As for Chris Burnham’s art, its shagginess is effectively evocative of ’70s horror and French SF comics from Bernie Wrightson to Philippe Druillet, but such ink-heavy styles often look awkward against today’s computer coloring, with its relentlessly mimetic modeling and color gradients that seem to make black-spotting appear primitive or redundant. (This article applies to more artists than the one who is its ostensible topic, Frank Miller.) The grotesque imagery throughout is effectively discomforting, though probably best where most subtle.
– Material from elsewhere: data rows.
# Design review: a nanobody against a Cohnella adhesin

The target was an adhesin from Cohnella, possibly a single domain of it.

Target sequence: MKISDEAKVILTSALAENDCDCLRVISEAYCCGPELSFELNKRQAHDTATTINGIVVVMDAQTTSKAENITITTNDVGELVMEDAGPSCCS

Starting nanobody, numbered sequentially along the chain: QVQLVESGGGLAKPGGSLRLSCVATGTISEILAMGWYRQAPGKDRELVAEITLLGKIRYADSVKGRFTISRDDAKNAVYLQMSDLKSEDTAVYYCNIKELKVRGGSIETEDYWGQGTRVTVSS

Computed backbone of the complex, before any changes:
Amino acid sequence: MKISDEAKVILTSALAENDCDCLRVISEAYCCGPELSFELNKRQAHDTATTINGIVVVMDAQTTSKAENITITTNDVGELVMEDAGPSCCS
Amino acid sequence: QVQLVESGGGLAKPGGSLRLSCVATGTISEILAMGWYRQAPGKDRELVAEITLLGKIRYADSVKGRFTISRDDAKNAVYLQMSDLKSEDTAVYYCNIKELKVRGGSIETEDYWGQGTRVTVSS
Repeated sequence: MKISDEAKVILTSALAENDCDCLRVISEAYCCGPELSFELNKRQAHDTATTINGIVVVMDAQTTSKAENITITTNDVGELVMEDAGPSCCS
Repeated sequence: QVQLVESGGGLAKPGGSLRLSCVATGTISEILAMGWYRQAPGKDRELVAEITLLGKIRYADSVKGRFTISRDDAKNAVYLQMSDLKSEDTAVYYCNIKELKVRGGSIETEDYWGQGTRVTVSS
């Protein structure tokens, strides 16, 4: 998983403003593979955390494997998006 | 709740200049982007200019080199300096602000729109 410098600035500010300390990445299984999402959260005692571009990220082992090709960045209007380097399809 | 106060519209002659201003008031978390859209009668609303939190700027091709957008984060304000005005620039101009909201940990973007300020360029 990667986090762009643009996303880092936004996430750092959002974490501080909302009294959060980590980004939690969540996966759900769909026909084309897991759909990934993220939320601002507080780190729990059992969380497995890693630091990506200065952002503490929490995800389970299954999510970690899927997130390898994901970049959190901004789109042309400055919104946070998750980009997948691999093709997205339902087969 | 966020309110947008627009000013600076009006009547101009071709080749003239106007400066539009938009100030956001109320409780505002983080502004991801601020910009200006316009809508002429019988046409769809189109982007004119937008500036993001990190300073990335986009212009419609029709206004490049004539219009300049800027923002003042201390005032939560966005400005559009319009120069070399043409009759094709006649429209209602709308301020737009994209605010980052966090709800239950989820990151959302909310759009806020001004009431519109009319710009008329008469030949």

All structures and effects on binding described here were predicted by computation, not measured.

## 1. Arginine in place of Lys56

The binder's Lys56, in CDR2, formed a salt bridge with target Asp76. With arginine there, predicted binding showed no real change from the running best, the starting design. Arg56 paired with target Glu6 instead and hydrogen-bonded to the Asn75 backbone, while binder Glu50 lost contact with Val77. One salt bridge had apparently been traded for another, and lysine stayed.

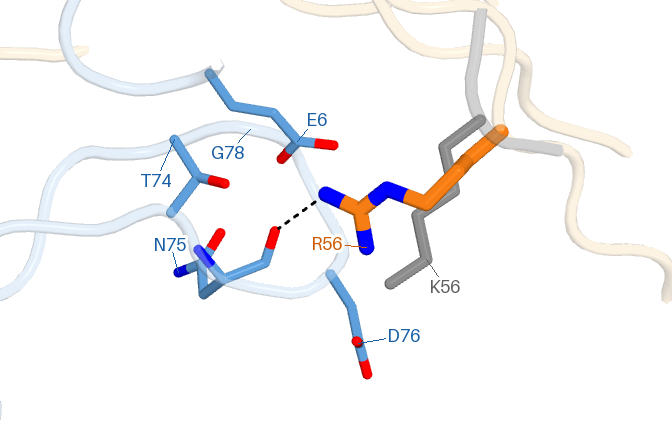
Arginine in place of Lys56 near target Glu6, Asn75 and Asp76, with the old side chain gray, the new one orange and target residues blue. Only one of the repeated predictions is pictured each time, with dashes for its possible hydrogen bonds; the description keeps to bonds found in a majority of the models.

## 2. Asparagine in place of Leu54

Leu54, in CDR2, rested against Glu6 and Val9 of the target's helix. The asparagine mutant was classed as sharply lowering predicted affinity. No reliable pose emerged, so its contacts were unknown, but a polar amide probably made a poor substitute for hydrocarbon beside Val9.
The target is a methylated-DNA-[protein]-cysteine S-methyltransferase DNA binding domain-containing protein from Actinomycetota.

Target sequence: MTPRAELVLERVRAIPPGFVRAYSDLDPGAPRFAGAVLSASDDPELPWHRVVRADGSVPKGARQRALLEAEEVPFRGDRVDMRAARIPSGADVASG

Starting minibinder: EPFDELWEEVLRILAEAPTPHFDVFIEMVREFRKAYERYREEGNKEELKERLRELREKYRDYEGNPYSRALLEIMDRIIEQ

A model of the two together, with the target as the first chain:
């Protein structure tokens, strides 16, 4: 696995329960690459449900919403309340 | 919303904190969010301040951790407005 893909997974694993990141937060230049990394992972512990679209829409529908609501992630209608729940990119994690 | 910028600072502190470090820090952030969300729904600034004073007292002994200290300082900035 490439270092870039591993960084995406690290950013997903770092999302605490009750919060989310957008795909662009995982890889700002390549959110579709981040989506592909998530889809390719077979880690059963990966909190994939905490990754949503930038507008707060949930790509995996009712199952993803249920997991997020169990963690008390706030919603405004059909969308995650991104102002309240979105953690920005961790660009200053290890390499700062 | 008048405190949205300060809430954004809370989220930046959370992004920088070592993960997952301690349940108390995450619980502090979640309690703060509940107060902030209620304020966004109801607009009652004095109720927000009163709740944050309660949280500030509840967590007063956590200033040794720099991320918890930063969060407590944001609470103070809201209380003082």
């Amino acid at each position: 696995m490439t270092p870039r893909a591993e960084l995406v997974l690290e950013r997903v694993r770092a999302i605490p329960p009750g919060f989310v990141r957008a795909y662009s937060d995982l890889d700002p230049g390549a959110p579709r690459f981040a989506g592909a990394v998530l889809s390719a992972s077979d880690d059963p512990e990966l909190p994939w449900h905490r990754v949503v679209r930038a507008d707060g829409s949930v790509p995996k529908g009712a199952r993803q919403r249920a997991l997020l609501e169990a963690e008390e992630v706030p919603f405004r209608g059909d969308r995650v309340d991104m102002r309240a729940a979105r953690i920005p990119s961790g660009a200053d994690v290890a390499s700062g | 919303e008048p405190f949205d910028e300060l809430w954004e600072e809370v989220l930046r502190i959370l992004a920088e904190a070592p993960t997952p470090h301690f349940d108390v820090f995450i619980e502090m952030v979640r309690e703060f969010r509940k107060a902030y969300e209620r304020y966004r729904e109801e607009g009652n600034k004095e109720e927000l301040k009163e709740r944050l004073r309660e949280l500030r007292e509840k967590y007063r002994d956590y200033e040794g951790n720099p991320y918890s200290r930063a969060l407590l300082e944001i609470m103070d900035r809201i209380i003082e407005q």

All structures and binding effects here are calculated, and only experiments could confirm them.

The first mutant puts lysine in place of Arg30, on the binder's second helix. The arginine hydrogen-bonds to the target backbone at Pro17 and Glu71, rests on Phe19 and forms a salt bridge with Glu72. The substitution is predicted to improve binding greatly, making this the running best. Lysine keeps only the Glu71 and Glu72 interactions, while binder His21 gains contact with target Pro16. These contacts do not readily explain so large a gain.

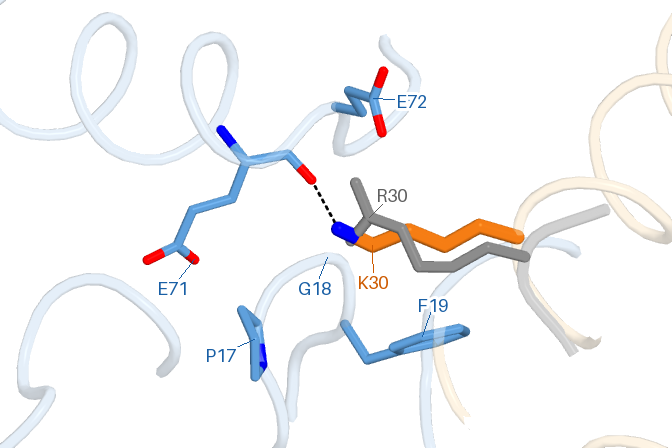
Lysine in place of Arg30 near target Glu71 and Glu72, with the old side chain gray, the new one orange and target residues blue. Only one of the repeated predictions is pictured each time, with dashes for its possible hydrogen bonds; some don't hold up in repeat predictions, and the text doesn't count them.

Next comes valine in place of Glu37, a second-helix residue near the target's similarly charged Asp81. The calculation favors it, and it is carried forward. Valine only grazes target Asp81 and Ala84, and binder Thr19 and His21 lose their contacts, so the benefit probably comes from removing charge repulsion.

Somehow the image of an eel about to eat its own tail in a way suggestive of copulation is far more nauseating than the image of a man getting his face hammered off in an explosion of blood and bone.

All in all, Nameless is not Coldplay, but it probably capitulates too much to conventional SF/horror tropes and structures to come into its own. A book whose tacked-on didactic essay is more interesting to read than the main narrative suggests an author more interested in lecturing than dramatizing or even lyricizing. Nameless is an allegory whose universal meaning wholly subsumes and consumes its concrete plot and characters, the very elements that are all that could possibly make us care about the larger significance—and this is a literary lapse to which the occultist writer may be especially prone.